My one concern with this book is that she refers to the leadership of the largest Muslim organizations in America, generically, as Muslim Brotherhood. I see the point that she is making. The form of Islam that has become normative in the Islamic Society of North America has an intentional piety that might be associated with the Muslim brotherhood in Egypt. I question how accurate it is to carry that description over to America, as if somehow various American Muslim organizations are extensions of the Muslim Brotherhood in Egypt. They are not, even if some of the practices look similar.
This book is rigorous in its research but at the same time personal and sensitive.
The fact that the resurgence of the veil is partly driven by Muslim women wanting to make a statement of a proud identity is not a surprise to me. It is also not a surprise that it is for some women in the Muslim world, influenced by Muslim men and their particular strain of belief and politics. Muslim women are no different to us in this way they are influenced by their men. No-one can deny that we western women dress to please our men, but we focus on getting their attention and many of us in the wrong way. It is fascinating though that the motivations are so opposed.
The Hijab appears extreme to us and it is in comparison. Although since I have been learning and opening my mind, the more beautiful I find it. Just for the record though, I am one who does not approve of our young women presenting themselves in society like Las Vegas Hookers from a very young age, but that's just me.
The history of the resurgence of the veil is an efficient reflection of recent Middle Eastern history, coupled with Muslim women's now growing rejection of many elements of the western lifestyle.

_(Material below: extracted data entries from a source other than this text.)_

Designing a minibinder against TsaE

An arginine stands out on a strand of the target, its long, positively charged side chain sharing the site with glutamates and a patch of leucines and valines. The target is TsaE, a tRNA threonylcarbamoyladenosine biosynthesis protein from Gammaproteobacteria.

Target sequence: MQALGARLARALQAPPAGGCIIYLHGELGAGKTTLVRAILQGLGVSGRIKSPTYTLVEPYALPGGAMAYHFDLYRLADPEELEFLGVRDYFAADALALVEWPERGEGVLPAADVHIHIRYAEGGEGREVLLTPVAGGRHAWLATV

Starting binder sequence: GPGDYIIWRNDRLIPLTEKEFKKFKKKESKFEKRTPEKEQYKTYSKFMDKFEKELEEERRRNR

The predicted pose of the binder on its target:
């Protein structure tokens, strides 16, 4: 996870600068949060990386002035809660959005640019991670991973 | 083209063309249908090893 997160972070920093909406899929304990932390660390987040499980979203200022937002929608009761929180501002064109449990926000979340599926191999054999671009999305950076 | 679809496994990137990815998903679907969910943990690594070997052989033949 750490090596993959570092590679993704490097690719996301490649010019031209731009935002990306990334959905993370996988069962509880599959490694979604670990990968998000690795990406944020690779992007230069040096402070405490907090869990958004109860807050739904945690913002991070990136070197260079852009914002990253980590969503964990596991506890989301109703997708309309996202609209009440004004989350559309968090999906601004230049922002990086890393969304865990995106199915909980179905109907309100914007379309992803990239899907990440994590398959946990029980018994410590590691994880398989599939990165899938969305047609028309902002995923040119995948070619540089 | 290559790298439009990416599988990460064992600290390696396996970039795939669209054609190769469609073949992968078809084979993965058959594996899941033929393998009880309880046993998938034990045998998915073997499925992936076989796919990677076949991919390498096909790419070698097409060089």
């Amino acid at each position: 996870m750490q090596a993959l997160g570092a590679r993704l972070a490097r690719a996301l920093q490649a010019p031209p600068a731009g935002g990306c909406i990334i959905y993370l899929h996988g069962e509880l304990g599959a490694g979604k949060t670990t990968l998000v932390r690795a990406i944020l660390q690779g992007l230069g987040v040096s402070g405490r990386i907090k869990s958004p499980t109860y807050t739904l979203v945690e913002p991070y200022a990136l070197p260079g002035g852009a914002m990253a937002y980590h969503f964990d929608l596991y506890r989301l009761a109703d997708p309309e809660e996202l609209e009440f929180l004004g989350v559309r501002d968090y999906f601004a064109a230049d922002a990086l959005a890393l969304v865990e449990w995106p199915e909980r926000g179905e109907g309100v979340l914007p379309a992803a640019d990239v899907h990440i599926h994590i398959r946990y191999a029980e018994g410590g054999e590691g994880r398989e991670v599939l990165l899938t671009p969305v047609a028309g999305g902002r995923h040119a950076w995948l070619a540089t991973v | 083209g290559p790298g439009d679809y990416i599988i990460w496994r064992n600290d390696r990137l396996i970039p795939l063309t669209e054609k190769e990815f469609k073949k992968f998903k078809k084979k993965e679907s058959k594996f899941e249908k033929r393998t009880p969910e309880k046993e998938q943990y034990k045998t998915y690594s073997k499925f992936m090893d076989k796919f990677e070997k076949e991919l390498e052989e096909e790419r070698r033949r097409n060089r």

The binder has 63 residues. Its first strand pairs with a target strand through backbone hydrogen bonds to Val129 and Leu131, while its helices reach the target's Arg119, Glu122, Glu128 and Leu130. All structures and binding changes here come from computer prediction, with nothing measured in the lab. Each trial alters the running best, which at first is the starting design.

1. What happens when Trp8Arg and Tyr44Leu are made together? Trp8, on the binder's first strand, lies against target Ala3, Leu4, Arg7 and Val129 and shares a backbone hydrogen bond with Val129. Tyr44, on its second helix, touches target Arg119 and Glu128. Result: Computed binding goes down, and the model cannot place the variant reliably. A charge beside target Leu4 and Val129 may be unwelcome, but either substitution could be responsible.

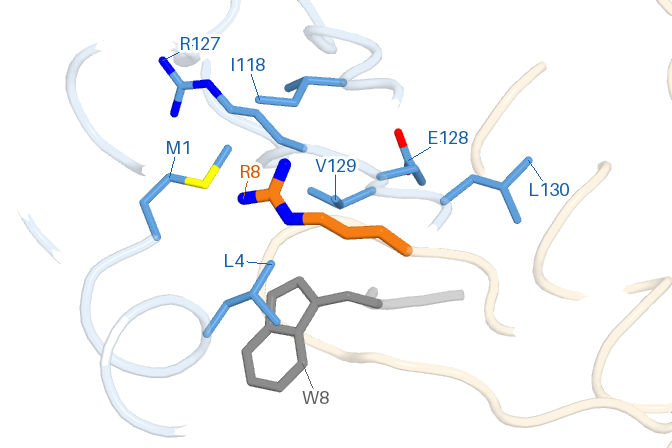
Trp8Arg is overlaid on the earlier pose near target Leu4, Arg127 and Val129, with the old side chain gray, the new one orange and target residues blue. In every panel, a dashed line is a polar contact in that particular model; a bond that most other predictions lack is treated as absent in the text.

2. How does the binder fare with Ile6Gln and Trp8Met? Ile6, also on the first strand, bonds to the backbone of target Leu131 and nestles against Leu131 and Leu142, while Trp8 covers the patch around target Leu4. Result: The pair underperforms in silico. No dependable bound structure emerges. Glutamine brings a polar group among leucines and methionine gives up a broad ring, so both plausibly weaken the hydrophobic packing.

In my opinion this is very understandable given that western dress was an influence virtually forced upon their societies through unwanted colonisation, agressive annexing and brutal warfare. This was all the time fuelled by a stream of callous greed and strategic alliances forged for the protection of western interests with no regard for the safety, rights or sensitivities of the local people.
Whilst the book is completely non-political in its intent, once you read and reflect upon what has happened in the last century alone, one cannot help sympathise with the innocent mainstream of people in the Middle East and what they have endured at the hands of the rest of the world and that it has built understandable mistrust and resentment.
The Middle East have rarely had any respite from outside power and influence and when they have they have shown, in my opinion, that they simply want what the rest of us do, peace, freedom and the right to worship as they wish.
This book highlights the resurence of one of the most arresting and confronting visible identities of Islam as a "ladylike" show of pride in their identity and a stand for their right to firstly please their God and then themselves.